*** Begin section ***
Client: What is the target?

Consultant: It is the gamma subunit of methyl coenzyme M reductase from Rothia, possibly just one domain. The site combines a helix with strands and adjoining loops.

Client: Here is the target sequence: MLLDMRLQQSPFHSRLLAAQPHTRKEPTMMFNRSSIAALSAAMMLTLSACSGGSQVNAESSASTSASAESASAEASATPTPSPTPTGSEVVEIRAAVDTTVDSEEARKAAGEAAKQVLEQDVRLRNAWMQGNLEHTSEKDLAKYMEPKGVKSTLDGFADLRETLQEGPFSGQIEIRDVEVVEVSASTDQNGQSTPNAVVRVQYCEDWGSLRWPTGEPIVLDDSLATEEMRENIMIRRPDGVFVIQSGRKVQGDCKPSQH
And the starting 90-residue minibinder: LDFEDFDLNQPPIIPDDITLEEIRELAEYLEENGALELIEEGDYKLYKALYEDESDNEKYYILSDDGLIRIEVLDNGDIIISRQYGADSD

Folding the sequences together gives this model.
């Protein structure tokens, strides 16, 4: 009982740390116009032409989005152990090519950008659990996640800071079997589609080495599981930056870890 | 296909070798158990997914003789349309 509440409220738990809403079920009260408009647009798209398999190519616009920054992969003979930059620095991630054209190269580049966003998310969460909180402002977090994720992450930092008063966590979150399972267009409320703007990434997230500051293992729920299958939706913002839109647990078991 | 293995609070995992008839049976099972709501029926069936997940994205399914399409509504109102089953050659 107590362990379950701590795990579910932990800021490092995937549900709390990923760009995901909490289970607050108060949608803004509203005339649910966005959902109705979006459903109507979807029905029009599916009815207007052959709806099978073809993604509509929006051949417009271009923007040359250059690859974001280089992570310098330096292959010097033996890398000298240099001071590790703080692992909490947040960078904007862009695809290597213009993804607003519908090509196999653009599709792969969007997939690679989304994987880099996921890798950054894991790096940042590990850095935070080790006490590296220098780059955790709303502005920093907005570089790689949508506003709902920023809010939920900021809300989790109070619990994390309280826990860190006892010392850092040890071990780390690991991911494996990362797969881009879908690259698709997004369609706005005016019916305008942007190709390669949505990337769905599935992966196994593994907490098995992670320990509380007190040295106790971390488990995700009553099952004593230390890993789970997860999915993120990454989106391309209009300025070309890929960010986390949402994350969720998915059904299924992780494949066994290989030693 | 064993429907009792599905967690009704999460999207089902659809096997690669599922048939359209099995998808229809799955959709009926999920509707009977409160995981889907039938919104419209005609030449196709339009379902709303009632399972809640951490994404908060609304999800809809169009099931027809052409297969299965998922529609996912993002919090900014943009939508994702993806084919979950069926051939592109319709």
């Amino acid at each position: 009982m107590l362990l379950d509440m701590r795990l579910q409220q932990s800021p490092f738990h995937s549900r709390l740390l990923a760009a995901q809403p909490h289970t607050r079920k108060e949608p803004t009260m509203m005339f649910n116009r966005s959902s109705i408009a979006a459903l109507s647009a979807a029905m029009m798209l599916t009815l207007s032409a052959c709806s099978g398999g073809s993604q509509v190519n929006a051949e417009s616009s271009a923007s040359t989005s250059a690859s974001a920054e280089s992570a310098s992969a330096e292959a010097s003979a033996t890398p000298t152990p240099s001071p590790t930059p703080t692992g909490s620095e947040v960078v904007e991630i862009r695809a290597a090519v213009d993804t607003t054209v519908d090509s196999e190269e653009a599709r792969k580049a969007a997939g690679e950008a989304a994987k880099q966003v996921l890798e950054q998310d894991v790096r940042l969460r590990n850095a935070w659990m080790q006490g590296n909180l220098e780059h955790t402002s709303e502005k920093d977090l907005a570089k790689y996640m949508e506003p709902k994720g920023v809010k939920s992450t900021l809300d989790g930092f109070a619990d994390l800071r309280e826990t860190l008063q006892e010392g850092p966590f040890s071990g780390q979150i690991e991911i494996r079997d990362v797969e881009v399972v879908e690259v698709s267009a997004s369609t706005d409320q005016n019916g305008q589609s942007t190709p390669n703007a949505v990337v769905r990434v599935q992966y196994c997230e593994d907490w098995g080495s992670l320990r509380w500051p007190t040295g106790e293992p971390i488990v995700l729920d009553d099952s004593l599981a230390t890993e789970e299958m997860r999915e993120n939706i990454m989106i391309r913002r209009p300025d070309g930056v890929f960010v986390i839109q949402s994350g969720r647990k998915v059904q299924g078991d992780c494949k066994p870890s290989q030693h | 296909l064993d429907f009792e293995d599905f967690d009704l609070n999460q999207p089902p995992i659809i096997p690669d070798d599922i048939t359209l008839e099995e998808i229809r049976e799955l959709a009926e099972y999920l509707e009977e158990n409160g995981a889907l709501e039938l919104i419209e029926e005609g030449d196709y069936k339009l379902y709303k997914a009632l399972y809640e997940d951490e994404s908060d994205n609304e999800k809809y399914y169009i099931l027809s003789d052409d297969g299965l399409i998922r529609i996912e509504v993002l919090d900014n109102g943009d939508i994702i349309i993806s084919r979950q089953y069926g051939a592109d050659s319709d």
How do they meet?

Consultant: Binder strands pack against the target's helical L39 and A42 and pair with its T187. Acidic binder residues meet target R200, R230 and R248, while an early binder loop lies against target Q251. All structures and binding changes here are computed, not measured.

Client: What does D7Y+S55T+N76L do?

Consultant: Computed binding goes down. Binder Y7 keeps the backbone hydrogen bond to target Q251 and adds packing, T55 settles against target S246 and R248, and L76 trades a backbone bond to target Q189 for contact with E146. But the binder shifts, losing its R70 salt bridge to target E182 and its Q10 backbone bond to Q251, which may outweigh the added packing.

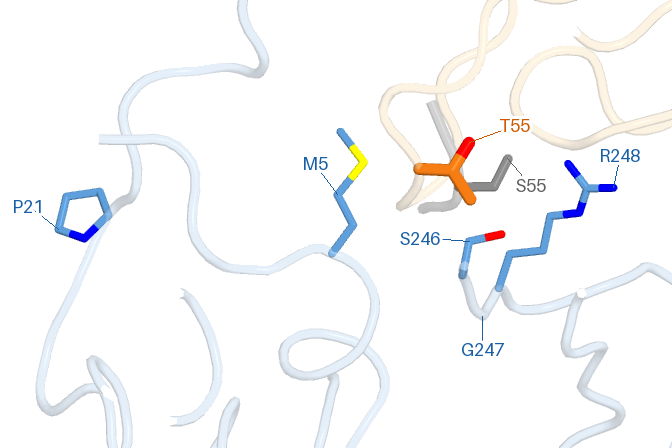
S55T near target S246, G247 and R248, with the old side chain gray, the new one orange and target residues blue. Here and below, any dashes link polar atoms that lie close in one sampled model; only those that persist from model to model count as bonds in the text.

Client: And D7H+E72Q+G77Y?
*** End section ***
- **Task brief**: State how many lines of the material above contain the word "meet". Say nothing else.

- **Written solution**: 2